Sinagogla birlikte 1658 yılına ait mezar taşlarının bulunduğu mezarlık da temizlendi ve üzerlerinde İbranice, İngilizce ve Ladino yazılar bulunan mezar taşları onarıldı. Bu mezarlık Amerika kıtasında bulunan en eski Yahudi mezarlığıdır. Bu kompleks içinde yer alan 260 yıllık okul binası da 2008 yılında Nidhe İsrael Müzesi olarak açıldı. Aynı yıl, bir zamanlar rabinin evi olan binayı bulabilmek için kazı yapan arkeologlar, sinagogdan bile önce yapılmış olduğuna inanılan antik bir mikve’yi gün ışığına çıkardılar. Mikve halen akmakta olan doğal bir su kaynağının üzerine inşa edilmişti. Arkeologlar ilk başlarda buranın içi antik yağmur sularıyla dolmuş olan bir depo odası olduğunu düşünmüşler. Ancak İsrail’den gelen iki turistin yukarıdan kazı alanına bakmaları ve “Oh, bir mikve’niz bile var,” yorumunda bulunmalarıyla gerçeği fark etmişler.

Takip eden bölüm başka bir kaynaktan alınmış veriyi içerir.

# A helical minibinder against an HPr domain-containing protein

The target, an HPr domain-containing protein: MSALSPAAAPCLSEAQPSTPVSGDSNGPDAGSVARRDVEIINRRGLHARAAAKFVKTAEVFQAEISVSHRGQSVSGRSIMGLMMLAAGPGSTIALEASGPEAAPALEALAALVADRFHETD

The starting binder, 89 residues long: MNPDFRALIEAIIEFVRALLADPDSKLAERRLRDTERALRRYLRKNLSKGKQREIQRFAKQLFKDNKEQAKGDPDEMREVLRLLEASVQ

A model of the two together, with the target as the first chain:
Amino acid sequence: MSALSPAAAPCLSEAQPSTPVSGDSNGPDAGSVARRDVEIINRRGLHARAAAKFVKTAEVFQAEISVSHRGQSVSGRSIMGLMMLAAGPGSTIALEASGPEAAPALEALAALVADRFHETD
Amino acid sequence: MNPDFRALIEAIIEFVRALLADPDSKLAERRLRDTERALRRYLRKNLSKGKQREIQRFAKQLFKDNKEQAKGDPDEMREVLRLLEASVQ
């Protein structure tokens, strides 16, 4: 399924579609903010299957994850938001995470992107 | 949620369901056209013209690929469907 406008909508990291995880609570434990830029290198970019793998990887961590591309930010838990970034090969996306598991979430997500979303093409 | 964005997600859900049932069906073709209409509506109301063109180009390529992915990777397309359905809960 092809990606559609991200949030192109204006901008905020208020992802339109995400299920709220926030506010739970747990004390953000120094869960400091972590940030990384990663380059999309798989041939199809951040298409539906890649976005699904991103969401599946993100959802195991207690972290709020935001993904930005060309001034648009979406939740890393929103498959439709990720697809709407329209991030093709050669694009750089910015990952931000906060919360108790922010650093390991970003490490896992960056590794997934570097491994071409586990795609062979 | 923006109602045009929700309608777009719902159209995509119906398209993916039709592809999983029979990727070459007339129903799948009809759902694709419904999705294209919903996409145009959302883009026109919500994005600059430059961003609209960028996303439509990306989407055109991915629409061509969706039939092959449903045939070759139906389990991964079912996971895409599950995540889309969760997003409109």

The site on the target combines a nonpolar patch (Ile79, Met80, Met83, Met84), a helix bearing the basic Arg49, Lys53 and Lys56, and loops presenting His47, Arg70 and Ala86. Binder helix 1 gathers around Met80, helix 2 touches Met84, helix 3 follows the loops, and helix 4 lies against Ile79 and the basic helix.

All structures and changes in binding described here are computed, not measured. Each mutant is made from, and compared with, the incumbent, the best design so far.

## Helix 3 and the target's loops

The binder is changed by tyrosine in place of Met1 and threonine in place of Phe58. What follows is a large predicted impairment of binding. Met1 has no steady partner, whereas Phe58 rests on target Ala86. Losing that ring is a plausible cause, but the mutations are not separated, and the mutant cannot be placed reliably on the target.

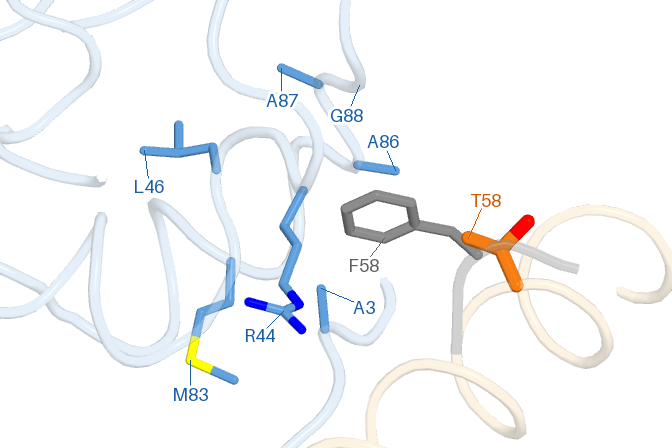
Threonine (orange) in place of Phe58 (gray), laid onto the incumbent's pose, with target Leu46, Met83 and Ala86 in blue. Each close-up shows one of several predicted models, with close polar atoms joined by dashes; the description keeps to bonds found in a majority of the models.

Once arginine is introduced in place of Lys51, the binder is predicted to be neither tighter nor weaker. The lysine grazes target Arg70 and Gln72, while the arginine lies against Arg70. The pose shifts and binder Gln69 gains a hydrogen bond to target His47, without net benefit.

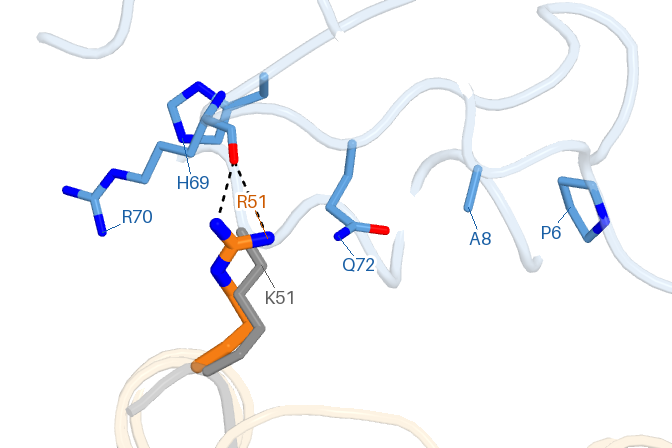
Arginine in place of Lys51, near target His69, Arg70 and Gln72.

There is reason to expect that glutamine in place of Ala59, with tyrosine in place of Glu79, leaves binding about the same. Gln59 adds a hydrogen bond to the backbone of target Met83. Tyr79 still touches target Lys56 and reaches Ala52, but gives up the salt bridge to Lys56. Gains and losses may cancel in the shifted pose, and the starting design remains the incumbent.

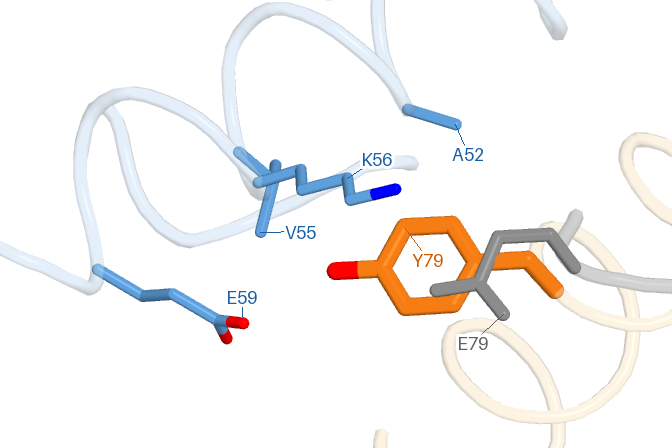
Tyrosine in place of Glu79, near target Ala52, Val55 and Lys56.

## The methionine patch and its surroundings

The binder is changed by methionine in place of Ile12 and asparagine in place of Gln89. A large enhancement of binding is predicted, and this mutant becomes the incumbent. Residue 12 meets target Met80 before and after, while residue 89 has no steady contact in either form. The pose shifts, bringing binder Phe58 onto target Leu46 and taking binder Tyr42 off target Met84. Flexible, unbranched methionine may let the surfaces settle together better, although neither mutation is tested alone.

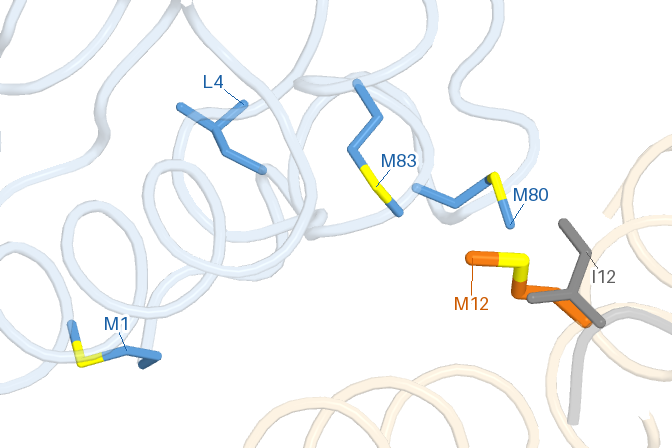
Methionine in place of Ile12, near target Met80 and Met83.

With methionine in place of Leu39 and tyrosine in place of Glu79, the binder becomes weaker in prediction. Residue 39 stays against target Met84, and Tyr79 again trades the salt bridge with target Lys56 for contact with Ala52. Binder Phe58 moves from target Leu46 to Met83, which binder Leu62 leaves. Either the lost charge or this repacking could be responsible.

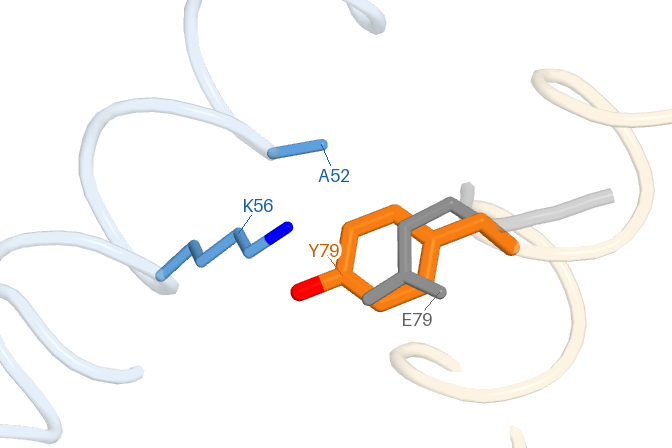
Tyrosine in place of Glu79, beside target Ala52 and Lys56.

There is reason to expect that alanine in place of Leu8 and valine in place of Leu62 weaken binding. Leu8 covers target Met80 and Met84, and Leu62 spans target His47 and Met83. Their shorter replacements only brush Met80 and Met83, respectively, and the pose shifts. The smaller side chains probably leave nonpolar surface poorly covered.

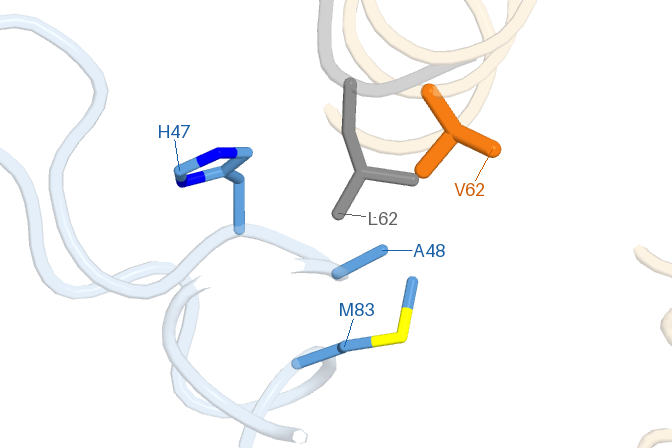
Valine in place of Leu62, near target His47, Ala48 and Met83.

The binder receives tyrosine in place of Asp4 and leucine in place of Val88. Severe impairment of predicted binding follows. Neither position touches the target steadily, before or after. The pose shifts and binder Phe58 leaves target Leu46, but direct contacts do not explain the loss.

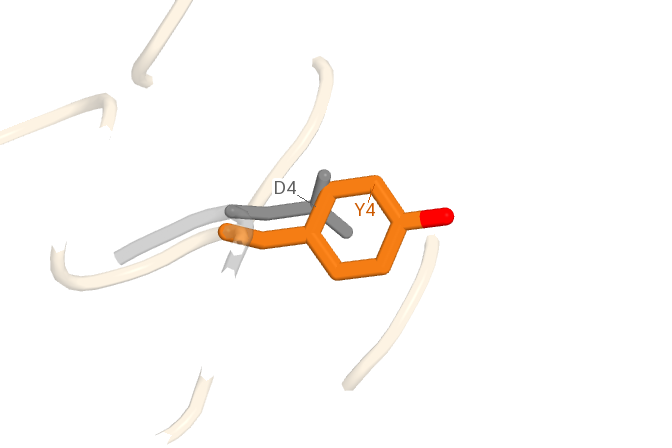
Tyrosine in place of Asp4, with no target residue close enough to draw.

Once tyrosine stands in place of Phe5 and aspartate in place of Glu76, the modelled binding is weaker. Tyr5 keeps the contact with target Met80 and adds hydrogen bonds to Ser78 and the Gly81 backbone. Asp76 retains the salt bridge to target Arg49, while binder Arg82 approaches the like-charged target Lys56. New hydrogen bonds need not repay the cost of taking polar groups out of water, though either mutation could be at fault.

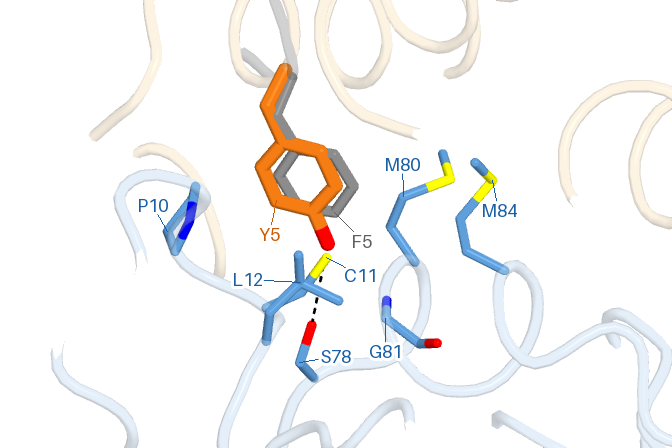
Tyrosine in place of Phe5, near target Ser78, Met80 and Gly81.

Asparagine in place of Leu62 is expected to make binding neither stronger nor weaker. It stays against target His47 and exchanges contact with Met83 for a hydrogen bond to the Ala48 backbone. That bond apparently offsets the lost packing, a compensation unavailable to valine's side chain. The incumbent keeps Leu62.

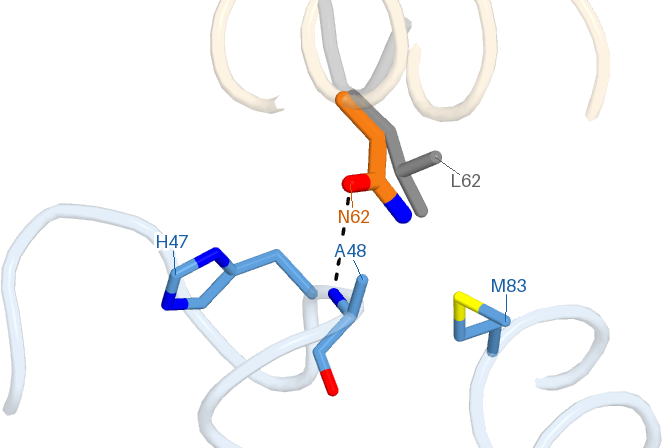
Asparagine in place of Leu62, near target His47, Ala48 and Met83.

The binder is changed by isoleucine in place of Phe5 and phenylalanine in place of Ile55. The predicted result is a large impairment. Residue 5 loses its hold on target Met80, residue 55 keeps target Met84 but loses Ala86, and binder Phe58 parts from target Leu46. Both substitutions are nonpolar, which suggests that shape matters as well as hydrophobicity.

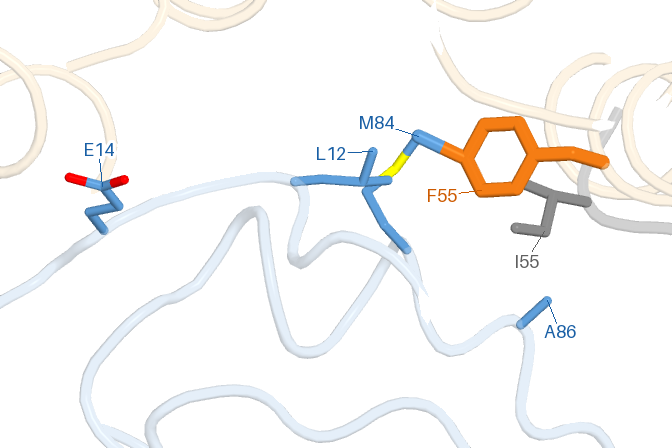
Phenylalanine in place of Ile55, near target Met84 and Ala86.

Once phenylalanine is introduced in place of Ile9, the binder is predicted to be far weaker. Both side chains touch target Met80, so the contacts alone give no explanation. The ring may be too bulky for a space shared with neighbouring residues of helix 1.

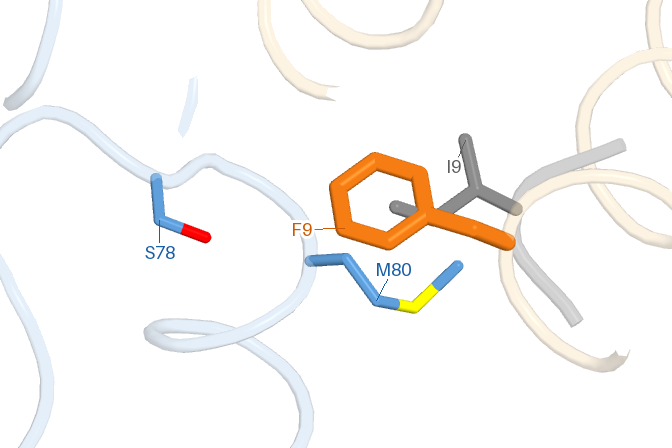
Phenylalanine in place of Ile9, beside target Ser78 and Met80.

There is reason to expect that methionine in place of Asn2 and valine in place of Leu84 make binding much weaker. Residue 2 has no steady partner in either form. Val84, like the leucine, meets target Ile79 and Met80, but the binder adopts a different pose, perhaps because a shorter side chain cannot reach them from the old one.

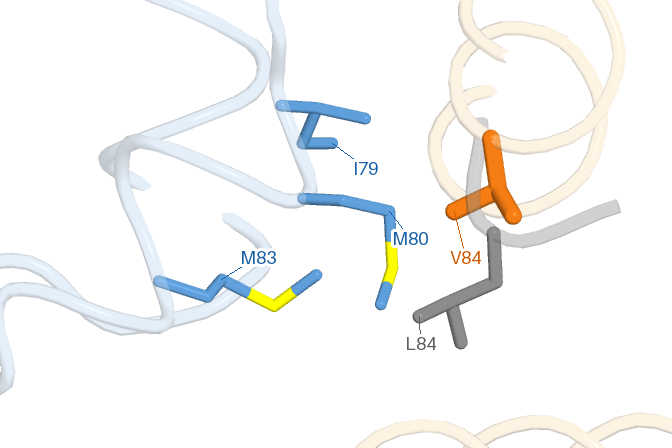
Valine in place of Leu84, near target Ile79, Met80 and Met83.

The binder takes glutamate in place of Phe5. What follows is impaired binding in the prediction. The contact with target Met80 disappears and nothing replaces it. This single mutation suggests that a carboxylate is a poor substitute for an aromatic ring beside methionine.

“Burası Bridgetown’un en büyük sırrı”, diyor 2008’den beri müze müdürü olan Celso Brewster. “Hatta Karayip’lerin en iyi gizlenen sırlarından biri olabilir. Barbadoslular bile burada olduğumuzu bilmiyorlar. Ama burası çok tarihi bir yer. Yalnızca Barbadoslular için değil, aynı zamanda Avrupa ve Güney Amerika’daki Engizisyon mahkemelerinden kaçan Yahudiler için. Burası yeni bir başlangıcı temsil ediyor. Bu yüzden herkes burası hakkında bilgi sahibi olmalı, burayı ziyaret etmeli.”

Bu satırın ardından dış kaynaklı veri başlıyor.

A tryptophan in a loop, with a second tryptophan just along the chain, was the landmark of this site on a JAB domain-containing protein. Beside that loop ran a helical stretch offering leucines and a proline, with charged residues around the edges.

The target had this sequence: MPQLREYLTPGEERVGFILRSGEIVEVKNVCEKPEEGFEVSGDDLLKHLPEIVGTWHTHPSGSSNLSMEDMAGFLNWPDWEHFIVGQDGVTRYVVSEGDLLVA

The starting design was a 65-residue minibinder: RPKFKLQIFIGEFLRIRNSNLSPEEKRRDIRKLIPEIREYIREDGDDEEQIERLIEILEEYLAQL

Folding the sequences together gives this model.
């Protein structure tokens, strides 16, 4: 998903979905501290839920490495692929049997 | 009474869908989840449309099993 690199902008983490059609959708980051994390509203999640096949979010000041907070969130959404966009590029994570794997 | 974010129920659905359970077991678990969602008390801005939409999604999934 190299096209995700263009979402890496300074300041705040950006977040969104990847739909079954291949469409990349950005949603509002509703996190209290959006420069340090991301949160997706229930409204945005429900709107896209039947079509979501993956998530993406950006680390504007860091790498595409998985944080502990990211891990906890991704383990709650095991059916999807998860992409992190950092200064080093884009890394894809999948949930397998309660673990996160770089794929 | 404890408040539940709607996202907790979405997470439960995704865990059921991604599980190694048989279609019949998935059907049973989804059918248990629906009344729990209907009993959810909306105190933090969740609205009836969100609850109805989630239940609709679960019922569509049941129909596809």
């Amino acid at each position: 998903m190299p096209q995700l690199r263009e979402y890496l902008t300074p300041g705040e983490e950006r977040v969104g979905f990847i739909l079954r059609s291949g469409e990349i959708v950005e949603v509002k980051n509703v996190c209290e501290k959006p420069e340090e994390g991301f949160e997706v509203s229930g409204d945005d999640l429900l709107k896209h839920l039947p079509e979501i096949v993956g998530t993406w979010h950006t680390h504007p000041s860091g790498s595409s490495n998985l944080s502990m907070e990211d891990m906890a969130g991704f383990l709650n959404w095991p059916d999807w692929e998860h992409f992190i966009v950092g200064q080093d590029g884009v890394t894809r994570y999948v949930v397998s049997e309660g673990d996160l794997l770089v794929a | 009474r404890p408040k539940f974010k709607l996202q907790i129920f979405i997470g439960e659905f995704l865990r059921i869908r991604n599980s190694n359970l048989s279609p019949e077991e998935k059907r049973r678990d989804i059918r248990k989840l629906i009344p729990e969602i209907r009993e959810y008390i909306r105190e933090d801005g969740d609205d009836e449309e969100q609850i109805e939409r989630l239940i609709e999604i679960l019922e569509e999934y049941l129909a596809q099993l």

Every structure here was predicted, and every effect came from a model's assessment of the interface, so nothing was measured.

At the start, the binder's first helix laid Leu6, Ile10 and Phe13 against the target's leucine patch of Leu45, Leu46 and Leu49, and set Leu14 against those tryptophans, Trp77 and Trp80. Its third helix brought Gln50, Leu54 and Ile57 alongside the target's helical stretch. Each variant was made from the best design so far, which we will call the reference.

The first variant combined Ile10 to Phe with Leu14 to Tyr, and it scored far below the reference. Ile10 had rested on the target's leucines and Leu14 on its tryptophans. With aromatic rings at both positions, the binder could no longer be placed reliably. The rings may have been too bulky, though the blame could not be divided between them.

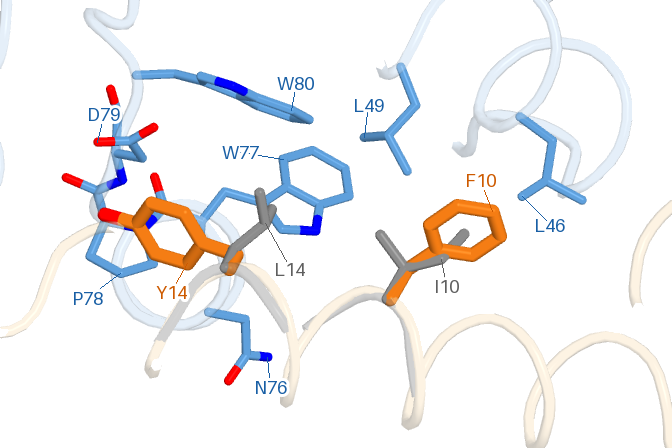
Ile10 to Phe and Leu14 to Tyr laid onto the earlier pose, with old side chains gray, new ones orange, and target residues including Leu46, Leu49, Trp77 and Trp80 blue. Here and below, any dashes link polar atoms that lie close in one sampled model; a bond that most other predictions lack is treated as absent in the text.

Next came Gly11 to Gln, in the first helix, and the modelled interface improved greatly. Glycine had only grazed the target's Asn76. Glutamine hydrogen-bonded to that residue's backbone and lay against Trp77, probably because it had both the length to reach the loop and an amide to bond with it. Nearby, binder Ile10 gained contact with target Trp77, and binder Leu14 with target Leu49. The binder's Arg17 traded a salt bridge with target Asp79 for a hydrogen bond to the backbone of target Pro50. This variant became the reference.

Bugün Barbados’ta yaklaşık 40 Yahudi yaşıyor. Bu küçük Yahudi cemaati kültürel miraslarını ve cemaatlerini korumak ve sinagoglarını açık tutmak için ellerinden geleni yapıyor. Nidhe İsrael Sinagogu’nda, aralık ayından mart ayına kadar, adada sürekli yaşayan Yahudiler ve kış ayları boyunca Barbados’a gelen turistler için Cuma akşam duası yapılıyor. Sürekli bir haham bulunmadığı için, dualar cemaat üyeleri tarafından yönetiliyor. Yılın geri zamanlarında, dualar için havalandırması ve koşer mutfağı bulunan Shaare Tzedek Sinagogu kullanılıyor.